A Brand is Not a Separate Thing
"If I am I becasue you are you. And you are you because I am I. Then I am not I and you are not you." -Unknown Rabbi
It may sound like double-talk, but the wise Rabbi's message is a profoundly important one for those trying to navigate today's comples and rapidly evolving marketplace. And it's this: We are not separate. We define each other. We are fronts and backs of each other--producer/consumers; government/citizens; manufacturer/suppliers; consultant/clients; management/talent; and, especially brand/customers. In fact, a brand only knows what it is in terms of its customers. Unfortunately, we tell ourselves a very different story.
We have this notion that a brand is a separate thing built through a series of distinct, disconnected activities--marketing to atttract customers; product and service delivery to gain revenues; HR to keep the work force in line and under control; customer service to deal with problems; finance to keep score and fuel the process; etc. The truth, like most truths, is poles apart and hidden in plain sight: Everything and everyone in the marketstream is connected.

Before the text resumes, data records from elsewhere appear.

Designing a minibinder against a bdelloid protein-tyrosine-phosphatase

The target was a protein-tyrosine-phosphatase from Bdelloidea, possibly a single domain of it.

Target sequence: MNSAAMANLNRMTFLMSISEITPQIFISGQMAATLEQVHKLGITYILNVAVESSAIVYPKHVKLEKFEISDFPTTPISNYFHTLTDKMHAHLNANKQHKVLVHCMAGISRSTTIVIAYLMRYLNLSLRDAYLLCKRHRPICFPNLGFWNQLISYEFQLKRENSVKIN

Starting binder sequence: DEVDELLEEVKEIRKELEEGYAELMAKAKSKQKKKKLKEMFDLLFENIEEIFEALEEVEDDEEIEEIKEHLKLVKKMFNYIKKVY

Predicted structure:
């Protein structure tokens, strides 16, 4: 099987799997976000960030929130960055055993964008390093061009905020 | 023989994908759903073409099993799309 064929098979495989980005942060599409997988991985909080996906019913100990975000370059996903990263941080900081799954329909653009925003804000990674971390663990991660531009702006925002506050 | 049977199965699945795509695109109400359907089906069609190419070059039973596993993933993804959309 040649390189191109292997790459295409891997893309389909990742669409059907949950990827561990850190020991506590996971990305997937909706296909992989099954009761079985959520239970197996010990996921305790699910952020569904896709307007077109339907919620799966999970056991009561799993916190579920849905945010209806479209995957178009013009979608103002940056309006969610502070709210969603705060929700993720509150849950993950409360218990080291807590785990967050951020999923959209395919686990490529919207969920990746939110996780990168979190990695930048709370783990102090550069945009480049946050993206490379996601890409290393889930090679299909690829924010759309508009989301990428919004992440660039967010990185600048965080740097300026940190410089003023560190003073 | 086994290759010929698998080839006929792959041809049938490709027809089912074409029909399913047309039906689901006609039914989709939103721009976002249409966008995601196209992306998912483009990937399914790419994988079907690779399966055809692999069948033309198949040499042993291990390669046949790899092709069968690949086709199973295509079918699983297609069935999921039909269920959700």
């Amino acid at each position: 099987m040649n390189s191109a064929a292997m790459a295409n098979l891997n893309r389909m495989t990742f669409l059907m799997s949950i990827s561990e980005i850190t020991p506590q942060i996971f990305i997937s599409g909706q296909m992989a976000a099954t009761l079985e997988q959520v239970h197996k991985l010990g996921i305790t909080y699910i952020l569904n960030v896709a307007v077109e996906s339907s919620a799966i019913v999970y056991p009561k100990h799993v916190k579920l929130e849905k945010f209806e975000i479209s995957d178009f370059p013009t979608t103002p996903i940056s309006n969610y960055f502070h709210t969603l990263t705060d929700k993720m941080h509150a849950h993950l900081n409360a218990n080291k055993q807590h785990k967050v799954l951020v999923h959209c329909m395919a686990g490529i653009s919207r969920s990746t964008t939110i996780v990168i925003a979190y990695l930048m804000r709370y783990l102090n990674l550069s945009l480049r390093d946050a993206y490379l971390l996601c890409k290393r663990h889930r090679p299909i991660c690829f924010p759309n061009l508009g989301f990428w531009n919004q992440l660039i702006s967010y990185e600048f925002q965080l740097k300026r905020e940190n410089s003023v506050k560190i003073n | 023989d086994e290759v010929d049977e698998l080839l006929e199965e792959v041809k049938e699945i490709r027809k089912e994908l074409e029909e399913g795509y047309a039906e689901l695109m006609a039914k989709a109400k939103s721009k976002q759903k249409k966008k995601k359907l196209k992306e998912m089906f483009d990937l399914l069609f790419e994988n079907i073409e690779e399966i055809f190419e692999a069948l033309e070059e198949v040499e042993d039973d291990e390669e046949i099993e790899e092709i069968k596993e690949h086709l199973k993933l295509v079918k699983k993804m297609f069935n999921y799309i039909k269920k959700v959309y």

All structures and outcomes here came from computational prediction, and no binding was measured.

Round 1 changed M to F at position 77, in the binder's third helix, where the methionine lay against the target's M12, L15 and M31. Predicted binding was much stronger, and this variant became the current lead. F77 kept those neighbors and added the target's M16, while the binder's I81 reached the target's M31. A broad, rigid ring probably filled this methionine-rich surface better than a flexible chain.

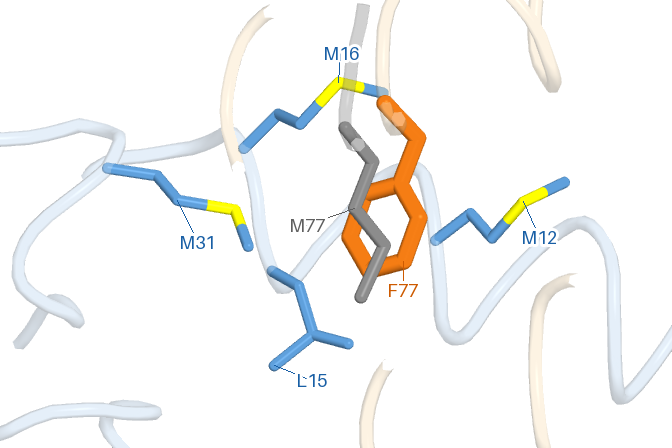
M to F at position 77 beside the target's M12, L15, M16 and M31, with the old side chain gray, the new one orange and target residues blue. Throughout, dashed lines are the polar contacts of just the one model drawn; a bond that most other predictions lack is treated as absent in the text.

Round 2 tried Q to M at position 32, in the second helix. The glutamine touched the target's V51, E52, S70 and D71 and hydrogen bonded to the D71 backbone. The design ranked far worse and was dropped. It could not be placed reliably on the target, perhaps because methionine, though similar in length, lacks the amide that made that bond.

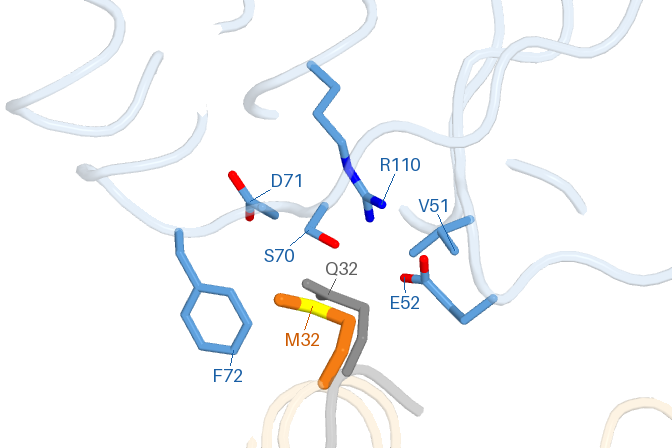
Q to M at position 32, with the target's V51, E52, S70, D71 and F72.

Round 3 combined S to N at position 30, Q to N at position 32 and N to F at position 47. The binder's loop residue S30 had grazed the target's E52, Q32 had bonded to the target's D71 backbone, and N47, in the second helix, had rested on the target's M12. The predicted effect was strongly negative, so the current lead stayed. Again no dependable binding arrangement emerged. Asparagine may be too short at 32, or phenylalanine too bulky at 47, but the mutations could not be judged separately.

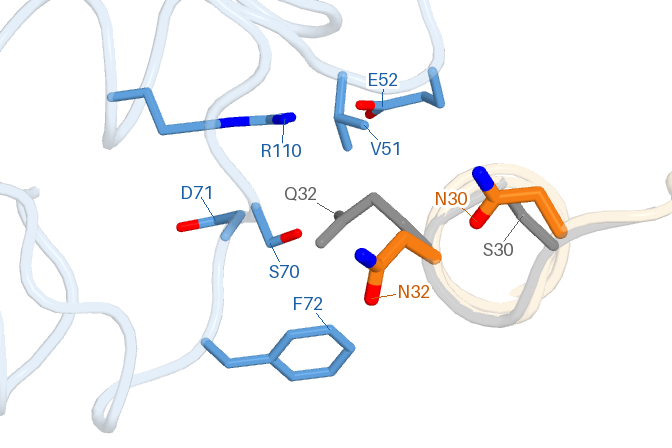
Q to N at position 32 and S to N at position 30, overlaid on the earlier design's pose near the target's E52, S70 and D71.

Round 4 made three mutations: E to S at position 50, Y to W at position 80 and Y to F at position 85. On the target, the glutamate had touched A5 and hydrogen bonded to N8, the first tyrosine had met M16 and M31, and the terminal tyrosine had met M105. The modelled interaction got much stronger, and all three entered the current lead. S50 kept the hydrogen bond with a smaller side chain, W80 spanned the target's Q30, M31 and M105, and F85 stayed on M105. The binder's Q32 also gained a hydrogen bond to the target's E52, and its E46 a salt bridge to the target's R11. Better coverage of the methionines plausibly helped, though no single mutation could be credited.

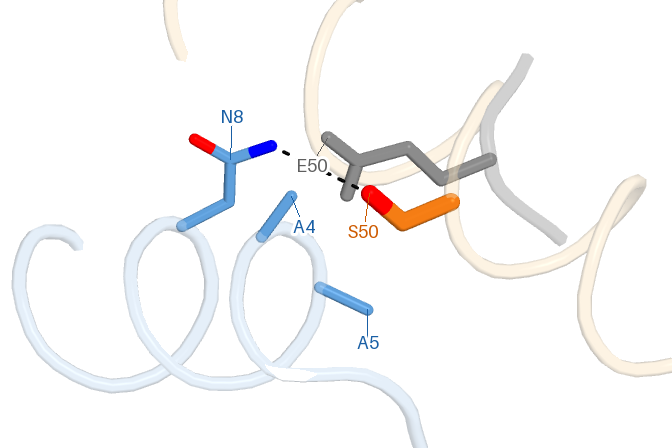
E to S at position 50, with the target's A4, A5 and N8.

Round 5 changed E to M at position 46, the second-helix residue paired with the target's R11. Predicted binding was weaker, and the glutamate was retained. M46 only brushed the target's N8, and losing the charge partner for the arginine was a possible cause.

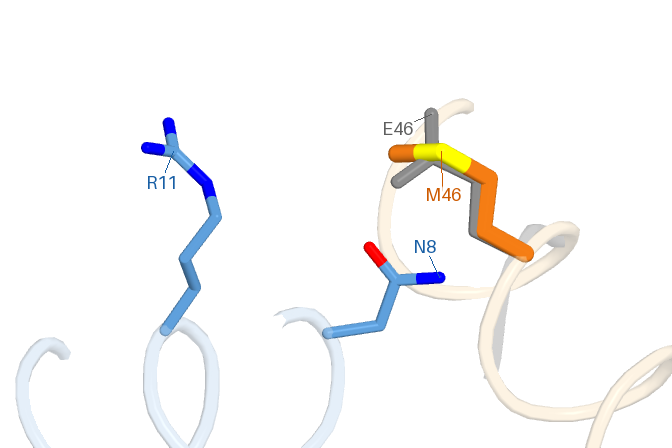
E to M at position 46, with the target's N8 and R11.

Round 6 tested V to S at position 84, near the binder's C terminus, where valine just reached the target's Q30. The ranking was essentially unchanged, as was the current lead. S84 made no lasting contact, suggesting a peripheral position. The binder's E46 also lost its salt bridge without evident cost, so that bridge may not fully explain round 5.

In order to describe a particular brand--what it is--you must describe its behavior--what it does. And to describe what it does, you must describe it--and all activities associated with it--in relationship to its customers and its customers' behavior. What the brand is and how it evolves is what the customers are and how they evolve. A brand, therefore, is one, interdependent system of behavior. It is not a separate thing.
It's conceptually very simple
Think of it this way: If you lean a bunch of sticks against each other, they stand up because they support each other. Take one away and the others become less stable, or they fall. Easy to undersand, but, like the childhood game "pick-up sticks," extremely complex and challenging to tease apart. The hard work of value co-creation--viscerally understanding the relationships amongst and between the sticks and strategically propping them up and connecting them to each other--is today's key to sustained marketplace success.
Take the struggling business of broadcast radio. If you think about it, there is really no such thing as the "radio business." There's the marketing/advertising/media/content/platform/talent/listener/community business. Bust most radio business owners are blind to this holistic view--that today's radio brand involves what today's customers are, especially how they derive value through their association with the brand. And so they've been late in employing new ideas and technologies to co-create value with their customers.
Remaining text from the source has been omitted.